— What is required —
Pictures in the records below must be left out. Return exactly the lines from the line with "A weaker binder is" to the line with "Predicted binding is stronger, and", both included.

— Supplied records —
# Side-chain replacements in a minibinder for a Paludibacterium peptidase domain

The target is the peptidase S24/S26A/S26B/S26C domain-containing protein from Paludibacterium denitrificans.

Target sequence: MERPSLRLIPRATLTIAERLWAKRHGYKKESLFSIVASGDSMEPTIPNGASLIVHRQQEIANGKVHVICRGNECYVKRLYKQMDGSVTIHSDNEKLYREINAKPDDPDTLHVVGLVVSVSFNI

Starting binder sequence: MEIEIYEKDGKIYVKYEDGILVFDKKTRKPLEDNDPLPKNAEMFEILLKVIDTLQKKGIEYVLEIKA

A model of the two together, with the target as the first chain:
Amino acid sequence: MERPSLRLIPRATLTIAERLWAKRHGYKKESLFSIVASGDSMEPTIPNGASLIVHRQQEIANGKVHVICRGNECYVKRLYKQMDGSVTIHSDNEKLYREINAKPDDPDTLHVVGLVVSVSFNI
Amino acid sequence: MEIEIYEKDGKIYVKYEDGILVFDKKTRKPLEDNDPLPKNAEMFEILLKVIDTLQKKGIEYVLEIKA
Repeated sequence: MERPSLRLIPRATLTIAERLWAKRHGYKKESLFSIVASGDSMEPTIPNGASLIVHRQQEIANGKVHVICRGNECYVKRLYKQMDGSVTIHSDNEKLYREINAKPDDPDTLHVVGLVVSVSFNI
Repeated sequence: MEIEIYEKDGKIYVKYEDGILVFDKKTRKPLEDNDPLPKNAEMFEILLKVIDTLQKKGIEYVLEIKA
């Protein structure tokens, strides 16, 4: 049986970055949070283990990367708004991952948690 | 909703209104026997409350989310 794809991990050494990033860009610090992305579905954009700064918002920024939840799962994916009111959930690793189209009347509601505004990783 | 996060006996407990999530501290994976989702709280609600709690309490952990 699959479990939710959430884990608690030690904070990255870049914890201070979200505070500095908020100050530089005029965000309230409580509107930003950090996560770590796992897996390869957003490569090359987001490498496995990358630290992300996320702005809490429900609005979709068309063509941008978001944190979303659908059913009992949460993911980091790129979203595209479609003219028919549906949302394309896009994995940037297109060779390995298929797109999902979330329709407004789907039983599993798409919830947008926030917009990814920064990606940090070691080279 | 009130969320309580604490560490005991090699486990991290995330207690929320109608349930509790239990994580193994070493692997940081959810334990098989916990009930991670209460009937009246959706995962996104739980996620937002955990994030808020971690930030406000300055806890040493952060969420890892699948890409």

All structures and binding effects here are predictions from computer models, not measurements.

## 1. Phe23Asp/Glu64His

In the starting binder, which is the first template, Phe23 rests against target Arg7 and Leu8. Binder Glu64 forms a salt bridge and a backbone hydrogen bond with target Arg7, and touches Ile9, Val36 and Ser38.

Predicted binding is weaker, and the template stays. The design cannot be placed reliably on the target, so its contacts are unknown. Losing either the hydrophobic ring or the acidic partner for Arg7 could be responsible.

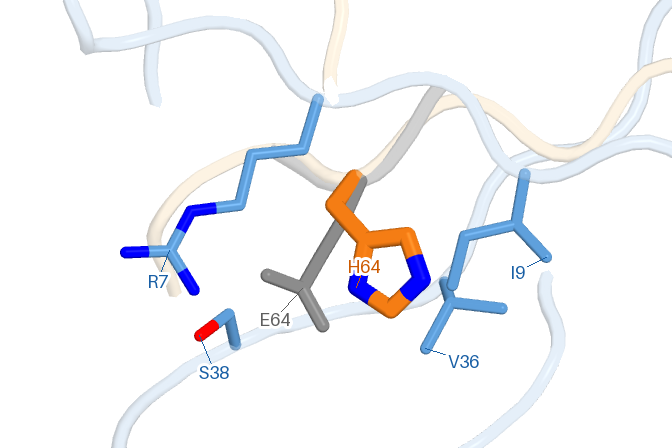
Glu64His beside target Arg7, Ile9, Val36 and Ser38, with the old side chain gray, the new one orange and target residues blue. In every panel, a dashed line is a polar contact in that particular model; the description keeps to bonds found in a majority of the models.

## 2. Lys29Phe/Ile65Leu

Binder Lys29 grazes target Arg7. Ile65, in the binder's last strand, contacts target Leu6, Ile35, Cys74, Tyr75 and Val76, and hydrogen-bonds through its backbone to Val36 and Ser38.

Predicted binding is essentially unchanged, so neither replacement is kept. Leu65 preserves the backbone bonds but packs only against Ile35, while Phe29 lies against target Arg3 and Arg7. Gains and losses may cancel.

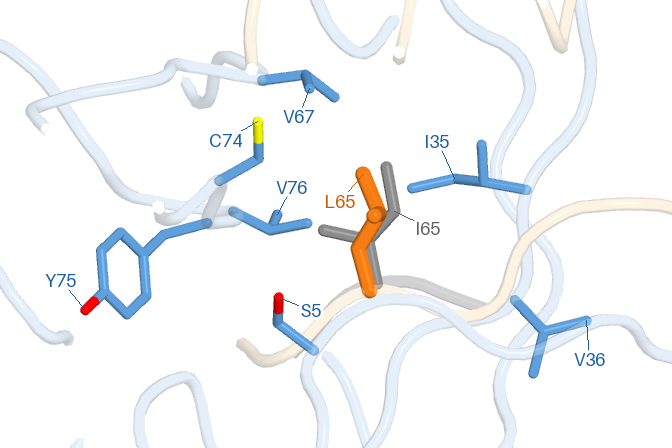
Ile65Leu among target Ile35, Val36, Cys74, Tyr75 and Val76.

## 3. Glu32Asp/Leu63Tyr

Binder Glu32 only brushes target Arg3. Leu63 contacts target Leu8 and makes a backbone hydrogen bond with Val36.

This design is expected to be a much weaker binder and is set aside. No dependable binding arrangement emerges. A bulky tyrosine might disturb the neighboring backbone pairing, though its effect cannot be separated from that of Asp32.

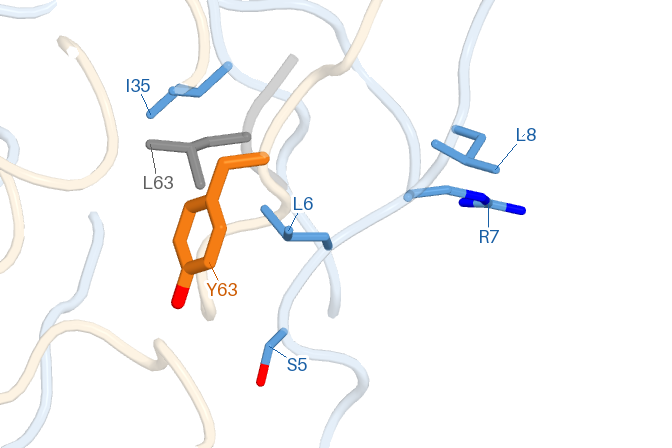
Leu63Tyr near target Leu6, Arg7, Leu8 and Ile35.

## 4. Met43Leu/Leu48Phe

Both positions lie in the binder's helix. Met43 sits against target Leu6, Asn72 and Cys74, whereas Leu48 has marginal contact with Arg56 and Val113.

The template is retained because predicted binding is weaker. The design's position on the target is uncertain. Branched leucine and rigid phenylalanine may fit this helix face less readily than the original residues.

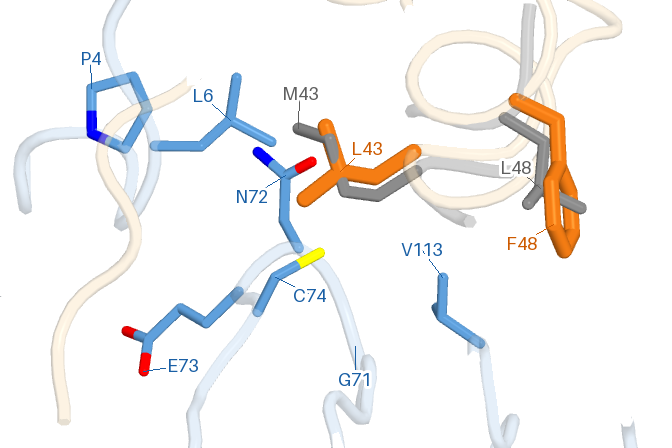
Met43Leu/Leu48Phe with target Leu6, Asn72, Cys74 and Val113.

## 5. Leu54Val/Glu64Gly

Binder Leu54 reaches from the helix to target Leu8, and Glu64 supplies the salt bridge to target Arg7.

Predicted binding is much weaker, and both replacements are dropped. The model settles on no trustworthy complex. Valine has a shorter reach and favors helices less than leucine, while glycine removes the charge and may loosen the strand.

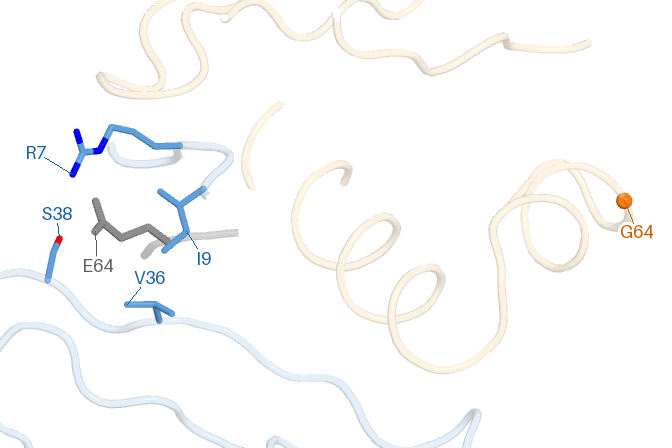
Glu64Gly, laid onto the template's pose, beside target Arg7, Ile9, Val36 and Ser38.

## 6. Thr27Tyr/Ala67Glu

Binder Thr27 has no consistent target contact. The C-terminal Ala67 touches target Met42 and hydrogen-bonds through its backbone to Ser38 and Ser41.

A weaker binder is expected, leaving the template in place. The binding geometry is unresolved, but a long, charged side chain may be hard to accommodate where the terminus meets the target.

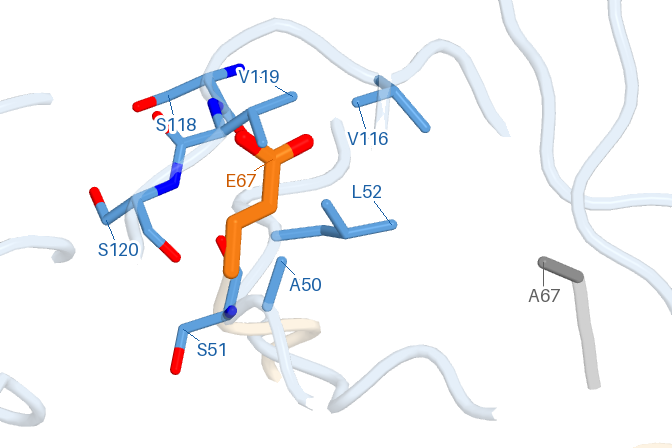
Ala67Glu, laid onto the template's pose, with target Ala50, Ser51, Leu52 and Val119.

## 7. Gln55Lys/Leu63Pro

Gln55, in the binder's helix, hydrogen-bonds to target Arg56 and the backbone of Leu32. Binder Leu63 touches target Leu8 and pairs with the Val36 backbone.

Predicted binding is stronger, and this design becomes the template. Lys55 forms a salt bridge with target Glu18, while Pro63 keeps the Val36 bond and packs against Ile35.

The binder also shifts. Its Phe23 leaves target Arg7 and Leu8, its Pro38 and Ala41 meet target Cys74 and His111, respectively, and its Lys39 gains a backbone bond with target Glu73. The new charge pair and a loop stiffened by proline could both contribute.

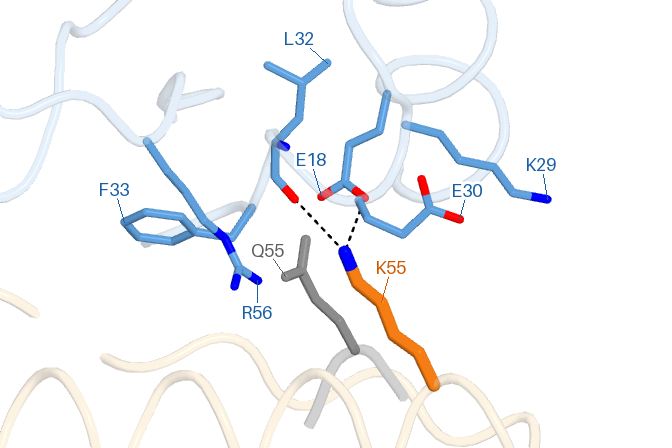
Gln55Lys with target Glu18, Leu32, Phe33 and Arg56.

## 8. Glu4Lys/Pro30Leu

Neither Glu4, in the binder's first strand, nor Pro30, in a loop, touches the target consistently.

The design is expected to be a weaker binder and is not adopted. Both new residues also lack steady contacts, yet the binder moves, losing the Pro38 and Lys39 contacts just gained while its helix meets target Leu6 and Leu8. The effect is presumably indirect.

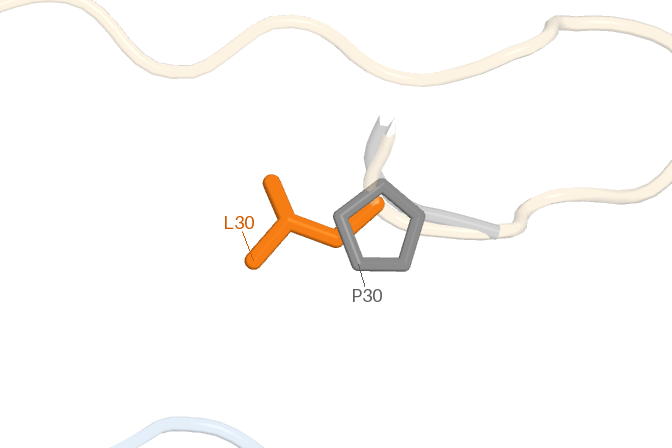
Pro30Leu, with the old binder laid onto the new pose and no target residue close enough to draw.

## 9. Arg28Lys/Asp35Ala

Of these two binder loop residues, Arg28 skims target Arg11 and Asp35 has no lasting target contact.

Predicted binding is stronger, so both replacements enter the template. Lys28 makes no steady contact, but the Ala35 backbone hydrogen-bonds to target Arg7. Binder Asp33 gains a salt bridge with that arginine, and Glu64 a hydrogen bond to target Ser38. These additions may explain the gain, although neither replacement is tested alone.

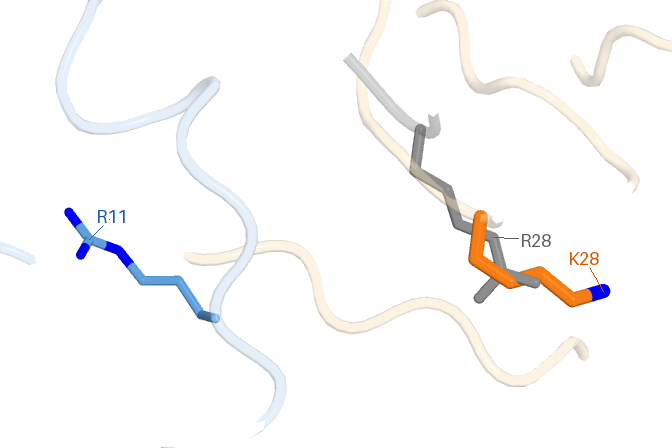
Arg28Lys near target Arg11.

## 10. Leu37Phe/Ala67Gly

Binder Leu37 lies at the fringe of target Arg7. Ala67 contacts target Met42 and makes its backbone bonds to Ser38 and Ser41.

— Answer space —
A weaker binder is expected, leaving the template in place. The binding geometry is unresolved, but a long, charged side chain may be hard to accommodate where the terminus meets the target.

Ala67Glu, laid onto the template's pose, with target Ala50, Ser51, Leu52 and Val119.

## 7. Gln55Lys/Leu63Pro

Gln55, in the binder's helix, hydrogen-bonds to target Arg56 and the backbone of Leu32. Binder Leu63 touches target Leu8 and pairs with the Val36 backbone.

Predicted binding is stronger, and this design becomes the template. Lys55 forms a salt bridge with target Glu18, while Pro63 keeps the Val36 bond and packs against Ile35.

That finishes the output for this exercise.